● Description of the task
Your answer should be only the lines below from the one with "How far can" to the one with "How do V to", repeated exactly, ends included.

● Records
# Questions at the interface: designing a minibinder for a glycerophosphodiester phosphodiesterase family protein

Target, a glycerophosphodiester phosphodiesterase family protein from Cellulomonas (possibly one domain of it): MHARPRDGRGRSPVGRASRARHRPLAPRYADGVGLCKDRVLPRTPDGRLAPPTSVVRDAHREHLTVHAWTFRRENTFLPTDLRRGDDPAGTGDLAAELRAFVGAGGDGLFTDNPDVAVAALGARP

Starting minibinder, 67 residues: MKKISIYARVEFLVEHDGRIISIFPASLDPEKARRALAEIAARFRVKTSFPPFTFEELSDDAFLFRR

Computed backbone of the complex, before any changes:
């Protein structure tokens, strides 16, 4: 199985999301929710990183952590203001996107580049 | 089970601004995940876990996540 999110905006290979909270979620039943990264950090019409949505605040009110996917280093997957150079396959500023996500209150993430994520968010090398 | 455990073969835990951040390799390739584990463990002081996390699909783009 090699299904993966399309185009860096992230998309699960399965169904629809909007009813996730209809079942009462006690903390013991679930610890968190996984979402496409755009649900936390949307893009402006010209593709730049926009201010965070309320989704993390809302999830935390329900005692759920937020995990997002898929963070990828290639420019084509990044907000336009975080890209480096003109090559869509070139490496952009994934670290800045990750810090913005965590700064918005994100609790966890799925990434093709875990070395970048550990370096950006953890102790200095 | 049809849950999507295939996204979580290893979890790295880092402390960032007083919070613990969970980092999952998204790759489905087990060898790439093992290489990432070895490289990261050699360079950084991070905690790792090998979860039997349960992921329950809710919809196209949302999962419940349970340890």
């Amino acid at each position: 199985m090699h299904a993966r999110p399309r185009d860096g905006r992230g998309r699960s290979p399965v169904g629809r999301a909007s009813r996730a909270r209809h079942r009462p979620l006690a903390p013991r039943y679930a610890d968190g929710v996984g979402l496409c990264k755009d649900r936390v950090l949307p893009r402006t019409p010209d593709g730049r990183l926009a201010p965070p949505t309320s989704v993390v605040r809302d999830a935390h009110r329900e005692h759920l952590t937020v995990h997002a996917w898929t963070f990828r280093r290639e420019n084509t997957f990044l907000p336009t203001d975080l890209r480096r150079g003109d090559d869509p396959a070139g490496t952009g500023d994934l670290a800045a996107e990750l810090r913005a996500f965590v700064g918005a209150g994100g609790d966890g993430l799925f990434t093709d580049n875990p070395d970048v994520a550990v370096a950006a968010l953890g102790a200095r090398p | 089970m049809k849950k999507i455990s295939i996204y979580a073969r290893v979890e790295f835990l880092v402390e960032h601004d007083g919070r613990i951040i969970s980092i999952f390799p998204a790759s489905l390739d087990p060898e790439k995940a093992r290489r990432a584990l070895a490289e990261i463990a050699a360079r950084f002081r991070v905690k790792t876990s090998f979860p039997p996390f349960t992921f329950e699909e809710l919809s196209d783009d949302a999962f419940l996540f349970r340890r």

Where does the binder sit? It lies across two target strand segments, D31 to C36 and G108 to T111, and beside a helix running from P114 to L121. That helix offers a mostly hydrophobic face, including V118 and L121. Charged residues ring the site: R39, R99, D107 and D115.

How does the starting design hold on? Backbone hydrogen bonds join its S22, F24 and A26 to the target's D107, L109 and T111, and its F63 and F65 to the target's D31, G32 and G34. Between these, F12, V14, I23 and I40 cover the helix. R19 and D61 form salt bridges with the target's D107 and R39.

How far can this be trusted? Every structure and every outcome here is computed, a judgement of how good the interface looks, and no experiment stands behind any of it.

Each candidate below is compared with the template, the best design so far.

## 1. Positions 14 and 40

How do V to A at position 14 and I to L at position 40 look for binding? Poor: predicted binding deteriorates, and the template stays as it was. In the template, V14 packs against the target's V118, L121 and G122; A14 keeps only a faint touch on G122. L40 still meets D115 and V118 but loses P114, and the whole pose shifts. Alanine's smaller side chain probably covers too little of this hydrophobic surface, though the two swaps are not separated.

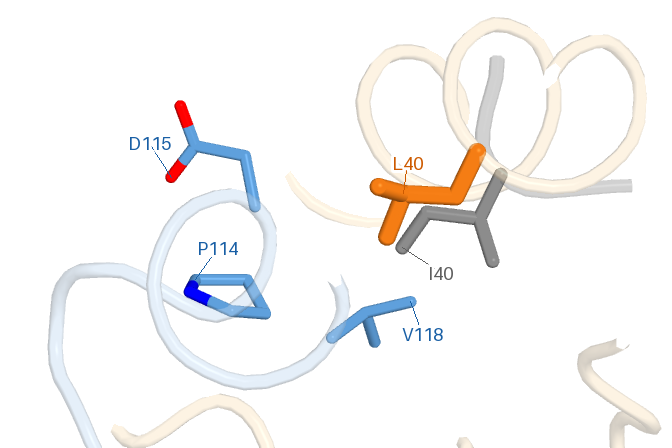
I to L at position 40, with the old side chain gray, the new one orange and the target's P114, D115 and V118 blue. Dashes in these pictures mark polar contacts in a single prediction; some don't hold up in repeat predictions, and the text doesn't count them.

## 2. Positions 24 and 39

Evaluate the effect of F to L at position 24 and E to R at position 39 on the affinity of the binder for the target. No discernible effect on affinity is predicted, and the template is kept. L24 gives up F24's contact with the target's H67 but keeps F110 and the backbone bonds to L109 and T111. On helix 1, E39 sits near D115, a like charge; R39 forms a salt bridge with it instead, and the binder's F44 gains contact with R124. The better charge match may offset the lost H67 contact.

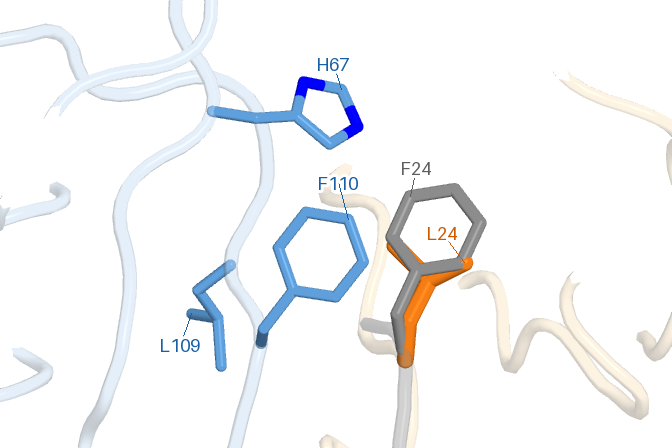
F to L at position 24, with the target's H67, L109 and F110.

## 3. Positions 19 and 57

● Completed task
How far can this be trusted? Every structure and every outcome here is computed, a judgement of how good the interface looks, and no experiment stands behind any of it.

Each candidate below is compared with the template, the best design so far.

## 1. Positions 14 and 40

How do V to A at position 14 and I to L at position 40 look for binding? Poor: predicted binding deteriorates, and the template stays as it was. In the template, V14 packs against the target's V118, L121 and G122; A14 keeps only a faint touch on G122. L40 still meets D115 and V118 but loses P114, and the whole pose shifts. Alanine's smaller side chain probably covers too little of this hydrophobic surface, though the two swaps are not separated.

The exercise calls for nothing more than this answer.